元皇大道君的脸容威严不再,声音也柔缓许多:“他虽然什么也没对你说,但你好好想一想,每次身陷险境时,出现在你身边的人是谁?为你解除危机的,又是谁?”

元皇大道君的双眼毫无神采,漆黑得看不见一丝色彩,素练从他沉重的表情里读出一样东西,死寂,正应验了银心说的,天要变了。

“道不同不相为谋,本座本是不愿为他多说什么,但他为你所做的牺牲,在旁人看来,确是不得不动容。”

不论政治上如何的背道相驰,九天真王就像一座傲视群雄的丰碑,永远屹立在了一千万年前呼啸九天,化身真龙的长空之上。即便他坠入落魂,穿越地狱,也不过是永生难忘的一个瞬间。

无法否认,九天真王是个真正的男人。

九天真王很强,倘若他不想死,没有任何一个人足以杀得死他。

结合先前极炎、苍帝所说,一段破碎的记忆,再加上元皇大道君的故事,素练很肯定了一点,她就是姑姑,姑姑就是她。

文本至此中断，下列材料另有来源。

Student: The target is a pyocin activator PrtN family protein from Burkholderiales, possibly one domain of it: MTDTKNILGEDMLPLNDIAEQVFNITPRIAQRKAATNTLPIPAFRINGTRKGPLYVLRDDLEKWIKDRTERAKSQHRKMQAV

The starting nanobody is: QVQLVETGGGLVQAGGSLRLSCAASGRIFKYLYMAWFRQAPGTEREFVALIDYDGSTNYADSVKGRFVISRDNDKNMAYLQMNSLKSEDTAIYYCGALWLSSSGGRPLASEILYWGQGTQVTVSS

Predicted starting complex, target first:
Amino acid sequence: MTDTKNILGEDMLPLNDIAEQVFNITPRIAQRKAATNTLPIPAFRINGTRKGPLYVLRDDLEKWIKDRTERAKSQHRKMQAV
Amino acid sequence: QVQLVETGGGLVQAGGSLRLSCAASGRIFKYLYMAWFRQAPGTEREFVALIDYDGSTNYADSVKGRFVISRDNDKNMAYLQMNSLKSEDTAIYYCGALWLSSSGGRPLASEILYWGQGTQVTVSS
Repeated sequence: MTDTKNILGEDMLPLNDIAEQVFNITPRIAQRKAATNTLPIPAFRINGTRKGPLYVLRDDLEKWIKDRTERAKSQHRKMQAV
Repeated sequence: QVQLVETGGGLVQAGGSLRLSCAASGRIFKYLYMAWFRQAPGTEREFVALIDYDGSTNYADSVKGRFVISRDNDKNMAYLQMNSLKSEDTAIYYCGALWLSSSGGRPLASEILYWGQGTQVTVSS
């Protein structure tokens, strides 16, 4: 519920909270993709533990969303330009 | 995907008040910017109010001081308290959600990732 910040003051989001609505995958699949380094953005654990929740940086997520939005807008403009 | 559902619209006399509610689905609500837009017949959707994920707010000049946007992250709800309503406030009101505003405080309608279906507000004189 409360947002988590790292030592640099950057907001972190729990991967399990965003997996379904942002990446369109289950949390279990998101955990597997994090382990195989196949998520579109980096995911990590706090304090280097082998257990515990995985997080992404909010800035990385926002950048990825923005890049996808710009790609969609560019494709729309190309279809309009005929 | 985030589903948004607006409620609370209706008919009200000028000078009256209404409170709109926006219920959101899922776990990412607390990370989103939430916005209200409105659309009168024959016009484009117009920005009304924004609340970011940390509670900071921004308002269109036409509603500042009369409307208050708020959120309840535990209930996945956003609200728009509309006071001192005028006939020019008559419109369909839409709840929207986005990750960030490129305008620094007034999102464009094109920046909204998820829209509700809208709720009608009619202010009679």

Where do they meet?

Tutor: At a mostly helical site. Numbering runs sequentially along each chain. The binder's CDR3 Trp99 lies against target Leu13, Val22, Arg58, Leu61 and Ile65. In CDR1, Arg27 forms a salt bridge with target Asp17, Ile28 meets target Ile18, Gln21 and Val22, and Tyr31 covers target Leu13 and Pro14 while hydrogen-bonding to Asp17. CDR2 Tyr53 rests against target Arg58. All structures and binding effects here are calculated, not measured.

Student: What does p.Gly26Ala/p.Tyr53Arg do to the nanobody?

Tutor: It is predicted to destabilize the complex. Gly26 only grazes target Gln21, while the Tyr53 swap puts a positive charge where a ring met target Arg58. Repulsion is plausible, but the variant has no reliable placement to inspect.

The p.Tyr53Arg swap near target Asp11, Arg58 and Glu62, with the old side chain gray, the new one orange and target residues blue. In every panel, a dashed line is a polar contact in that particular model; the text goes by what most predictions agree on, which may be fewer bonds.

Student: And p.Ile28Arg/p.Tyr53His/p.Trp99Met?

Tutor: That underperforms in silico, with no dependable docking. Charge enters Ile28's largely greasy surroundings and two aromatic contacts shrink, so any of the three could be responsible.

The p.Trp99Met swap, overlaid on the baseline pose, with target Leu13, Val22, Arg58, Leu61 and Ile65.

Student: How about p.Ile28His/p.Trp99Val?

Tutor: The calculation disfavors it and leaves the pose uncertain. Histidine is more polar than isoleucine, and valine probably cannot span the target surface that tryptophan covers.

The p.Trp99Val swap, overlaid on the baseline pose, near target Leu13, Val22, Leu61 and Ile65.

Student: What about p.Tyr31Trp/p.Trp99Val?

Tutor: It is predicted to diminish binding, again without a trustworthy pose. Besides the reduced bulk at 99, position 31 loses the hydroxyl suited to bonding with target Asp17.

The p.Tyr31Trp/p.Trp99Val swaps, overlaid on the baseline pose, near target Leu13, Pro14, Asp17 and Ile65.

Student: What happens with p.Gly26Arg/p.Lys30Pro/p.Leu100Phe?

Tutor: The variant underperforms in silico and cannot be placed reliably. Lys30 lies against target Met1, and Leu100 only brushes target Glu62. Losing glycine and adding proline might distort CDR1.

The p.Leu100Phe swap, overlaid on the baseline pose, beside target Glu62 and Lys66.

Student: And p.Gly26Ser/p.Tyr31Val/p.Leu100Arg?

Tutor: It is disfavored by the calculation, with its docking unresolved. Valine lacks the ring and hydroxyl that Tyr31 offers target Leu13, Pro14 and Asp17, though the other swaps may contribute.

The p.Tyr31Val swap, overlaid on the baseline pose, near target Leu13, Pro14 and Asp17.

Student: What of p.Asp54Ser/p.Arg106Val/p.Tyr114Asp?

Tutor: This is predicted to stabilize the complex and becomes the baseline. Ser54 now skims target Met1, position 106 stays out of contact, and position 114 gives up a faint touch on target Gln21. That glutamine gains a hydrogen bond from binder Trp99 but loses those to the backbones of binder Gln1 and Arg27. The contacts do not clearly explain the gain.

从前姑姑失去的那一魄,早在她重生仙界时就已经归位,天知道她为什么不记得从前的事,但九天真王觉醒的契机已然到来。

龙珠就在她手里,可她总不能去寻一个怀孕的女仙,将龙珠硬塞进她的肚子里,那也忒不要脸了。

“我不在乎他从前是个怎样的人,好人也好,坏人也罢,我眼下只想知道,我该怎么救朔隐。”天将变色,上位易主,又怎么样?她要的不过是他一世平安。